• Input data:
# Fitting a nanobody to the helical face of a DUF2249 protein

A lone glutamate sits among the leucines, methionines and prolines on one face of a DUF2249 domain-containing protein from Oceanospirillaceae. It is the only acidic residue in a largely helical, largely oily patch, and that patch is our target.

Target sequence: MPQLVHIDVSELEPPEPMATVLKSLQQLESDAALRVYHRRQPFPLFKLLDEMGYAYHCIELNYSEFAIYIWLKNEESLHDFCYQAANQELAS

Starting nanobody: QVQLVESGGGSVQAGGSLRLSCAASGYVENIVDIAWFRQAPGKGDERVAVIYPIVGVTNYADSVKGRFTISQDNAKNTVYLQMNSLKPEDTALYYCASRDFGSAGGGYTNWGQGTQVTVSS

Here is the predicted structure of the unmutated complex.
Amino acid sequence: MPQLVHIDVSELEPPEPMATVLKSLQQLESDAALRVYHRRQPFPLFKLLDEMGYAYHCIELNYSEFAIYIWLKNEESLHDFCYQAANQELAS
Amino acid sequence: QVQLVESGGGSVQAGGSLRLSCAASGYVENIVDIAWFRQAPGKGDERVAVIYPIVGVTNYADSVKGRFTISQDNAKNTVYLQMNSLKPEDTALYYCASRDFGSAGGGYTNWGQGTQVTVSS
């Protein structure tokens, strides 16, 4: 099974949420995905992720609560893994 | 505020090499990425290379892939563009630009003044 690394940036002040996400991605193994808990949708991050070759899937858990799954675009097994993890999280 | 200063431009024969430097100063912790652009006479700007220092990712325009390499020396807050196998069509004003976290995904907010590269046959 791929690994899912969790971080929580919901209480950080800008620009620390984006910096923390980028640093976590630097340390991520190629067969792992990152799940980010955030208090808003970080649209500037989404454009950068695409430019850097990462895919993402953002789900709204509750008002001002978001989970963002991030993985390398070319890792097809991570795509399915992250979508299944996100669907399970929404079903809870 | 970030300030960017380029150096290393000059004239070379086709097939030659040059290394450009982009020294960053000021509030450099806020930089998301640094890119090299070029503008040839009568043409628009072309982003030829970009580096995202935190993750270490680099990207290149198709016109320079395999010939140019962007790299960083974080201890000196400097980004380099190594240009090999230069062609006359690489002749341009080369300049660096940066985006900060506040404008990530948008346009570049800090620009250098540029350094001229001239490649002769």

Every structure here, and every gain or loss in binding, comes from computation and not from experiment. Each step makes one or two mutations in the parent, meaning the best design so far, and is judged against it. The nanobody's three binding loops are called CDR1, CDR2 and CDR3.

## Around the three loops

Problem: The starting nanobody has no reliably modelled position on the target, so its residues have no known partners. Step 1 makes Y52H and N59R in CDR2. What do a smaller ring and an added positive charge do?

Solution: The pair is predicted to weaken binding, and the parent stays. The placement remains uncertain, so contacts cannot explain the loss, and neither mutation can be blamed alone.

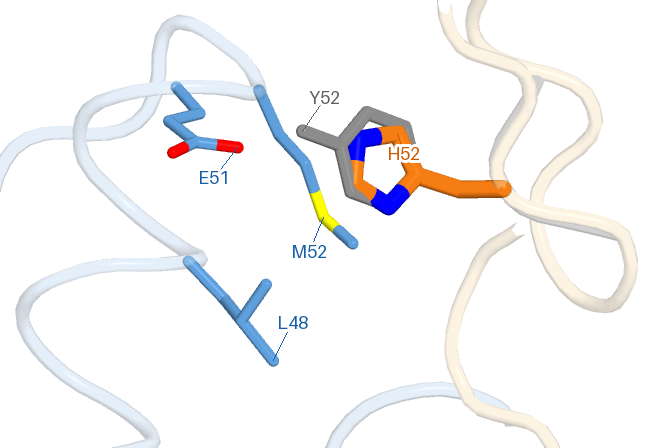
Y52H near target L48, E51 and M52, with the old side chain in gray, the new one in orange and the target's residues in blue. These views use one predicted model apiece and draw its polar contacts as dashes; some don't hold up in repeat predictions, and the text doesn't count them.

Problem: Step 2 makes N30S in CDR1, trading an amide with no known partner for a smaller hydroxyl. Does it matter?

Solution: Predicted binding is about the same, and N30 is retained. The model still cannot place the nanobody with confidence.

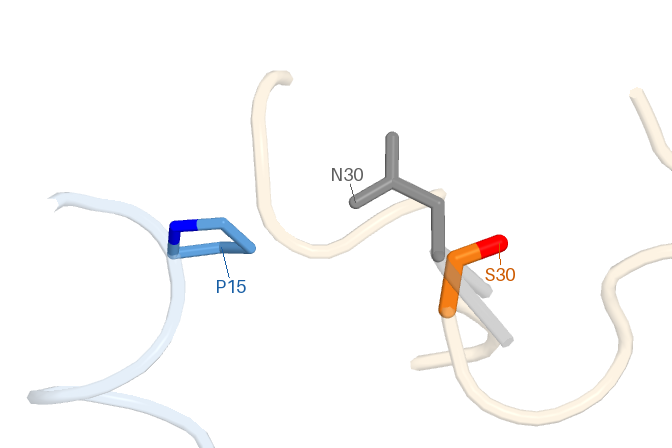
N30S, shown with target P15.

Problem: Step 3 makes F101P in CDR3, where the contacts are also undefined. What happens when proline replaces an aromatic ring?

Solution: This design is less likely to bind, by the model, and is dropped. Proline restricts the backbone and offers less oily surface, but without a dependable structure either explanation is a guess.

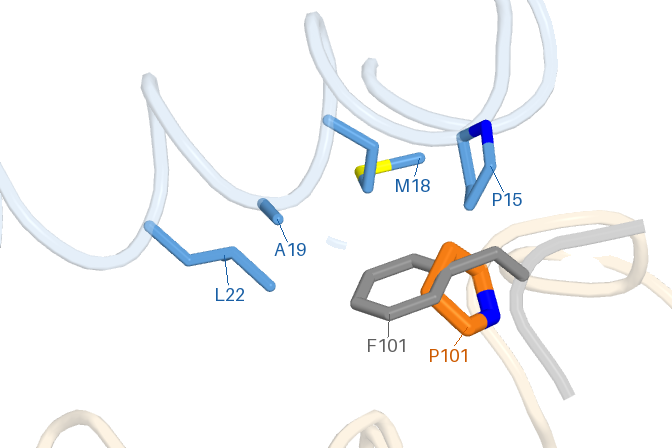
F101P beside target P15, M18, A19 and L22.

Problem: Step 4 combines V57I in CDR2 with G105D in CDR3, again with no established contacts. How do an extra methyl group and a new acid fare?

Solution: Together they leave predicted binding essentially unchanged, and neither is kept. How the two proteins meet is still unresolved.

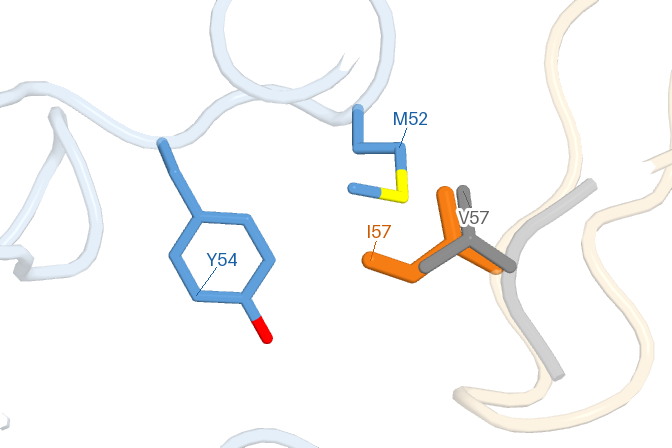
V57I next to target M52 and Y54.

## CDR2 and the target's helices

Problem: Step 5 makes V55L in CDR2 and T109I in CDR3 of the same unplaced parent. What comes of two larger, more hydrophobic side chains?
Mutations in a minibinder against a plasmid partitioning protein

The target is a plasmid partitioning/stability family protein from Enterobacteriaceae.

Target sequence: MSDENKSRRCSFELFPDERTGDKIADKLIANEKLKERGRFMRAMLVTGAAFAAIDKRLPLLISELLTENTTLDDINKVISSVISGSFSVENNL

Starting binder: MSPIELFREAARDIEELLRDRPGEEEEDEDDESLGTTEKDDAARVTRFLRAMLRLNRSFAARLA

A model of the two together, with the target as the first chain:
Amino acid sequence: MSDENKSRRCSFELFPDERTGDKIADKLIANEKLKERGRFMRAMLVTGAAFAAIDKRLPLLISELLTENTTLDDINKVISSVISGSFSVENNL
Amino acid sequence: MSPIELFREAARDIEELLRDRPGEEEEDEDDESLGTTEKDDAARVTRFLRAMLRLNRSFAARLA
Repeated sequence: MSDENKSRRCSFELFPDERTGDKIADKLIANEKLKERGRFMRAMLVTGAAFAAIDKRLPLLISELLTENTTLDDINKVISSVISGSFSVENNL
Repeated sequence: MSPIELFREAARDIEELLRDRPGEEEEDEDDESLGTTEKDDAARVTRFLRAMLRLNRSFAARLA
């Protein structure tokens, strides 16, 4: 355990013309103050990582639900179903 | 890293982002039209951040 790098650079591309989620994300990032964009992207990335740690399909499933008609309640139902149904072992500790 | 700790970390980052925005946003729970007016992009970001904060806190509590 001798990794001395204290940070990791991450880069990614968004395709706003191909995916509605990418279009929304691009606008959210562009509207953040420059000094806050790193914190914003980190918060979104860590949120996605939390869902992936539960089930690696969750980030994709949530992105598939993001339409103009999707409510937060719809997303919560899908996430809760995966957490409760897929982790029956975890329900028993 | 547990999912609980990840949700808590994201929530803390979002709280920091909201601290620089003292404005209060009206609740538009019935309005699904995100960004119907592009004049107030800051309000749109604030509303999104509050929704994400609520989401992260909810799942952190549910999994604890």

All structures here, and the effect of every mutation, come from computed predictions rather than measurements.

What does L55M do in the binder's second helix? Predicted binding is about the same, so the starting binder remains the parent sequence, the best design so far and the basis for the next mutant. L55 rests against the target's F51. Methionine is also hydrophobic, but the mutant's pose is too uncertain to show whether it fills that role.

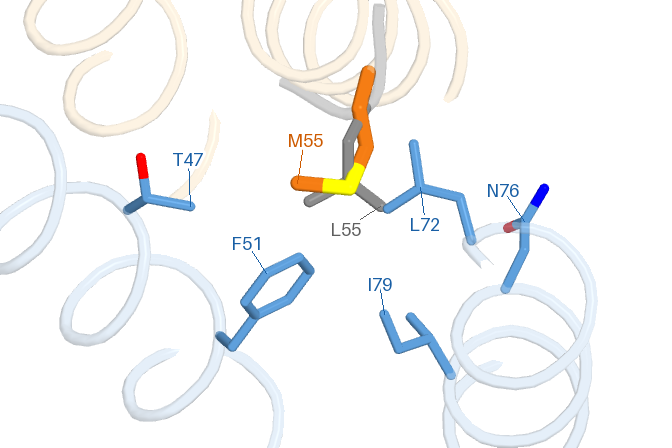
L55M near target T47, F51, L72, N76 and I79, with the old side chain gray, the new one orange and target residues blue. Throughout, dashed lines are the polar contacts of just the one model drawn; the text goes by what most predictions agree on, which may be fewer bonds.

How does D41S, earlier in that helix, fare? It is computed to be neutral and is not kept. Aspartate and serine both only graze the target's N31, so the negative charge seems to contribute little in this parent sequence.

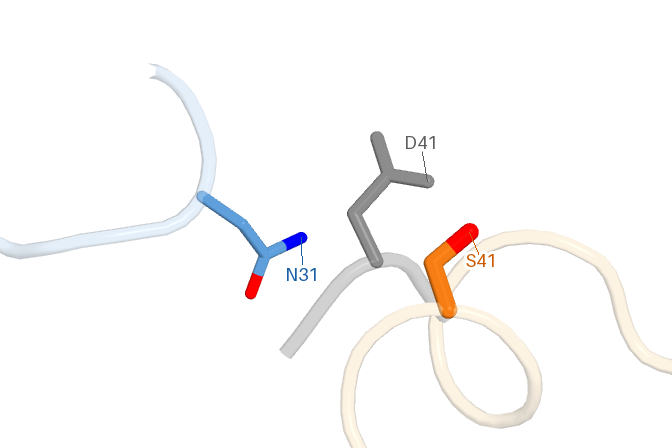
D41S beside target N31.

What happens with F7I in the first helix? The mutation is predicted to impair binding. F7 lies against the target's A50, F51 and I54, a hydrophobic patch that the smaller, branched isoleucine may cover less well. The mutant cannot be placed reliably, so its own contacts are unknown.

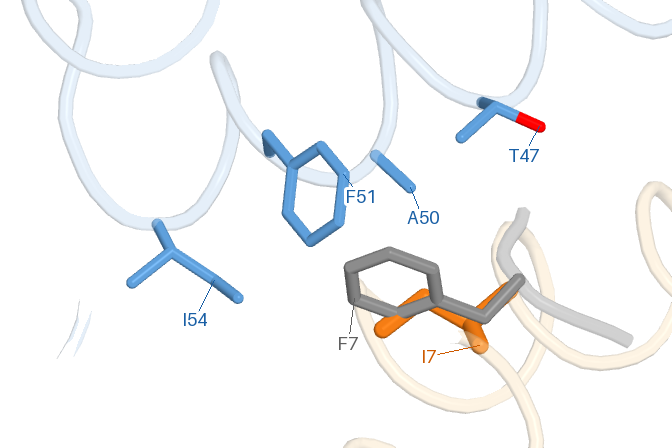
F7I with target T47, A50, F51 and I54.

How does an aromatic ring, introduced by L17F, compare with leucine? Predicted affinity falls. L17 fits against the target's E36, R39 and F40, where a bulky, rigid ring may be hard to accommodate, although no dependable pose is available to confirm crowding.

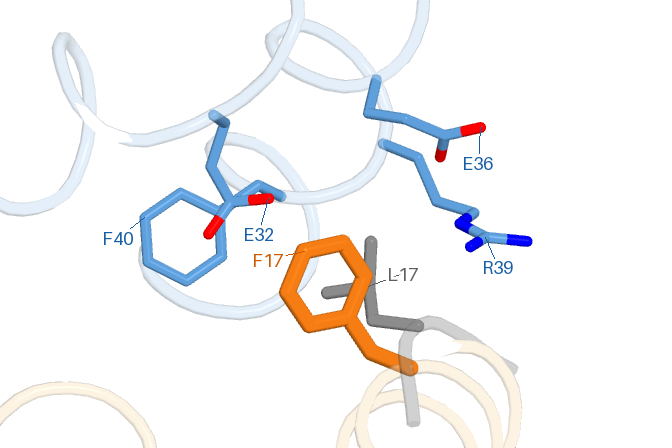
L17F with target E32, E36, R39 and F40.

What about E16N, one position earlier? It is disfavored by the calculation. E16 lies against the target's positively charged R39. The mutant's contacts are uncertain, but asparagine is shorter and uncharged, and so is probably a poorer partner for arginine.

• Work to complete:
Across the data, count every line where the string "neither" turns up, then write only that count.

• Response to this task:
2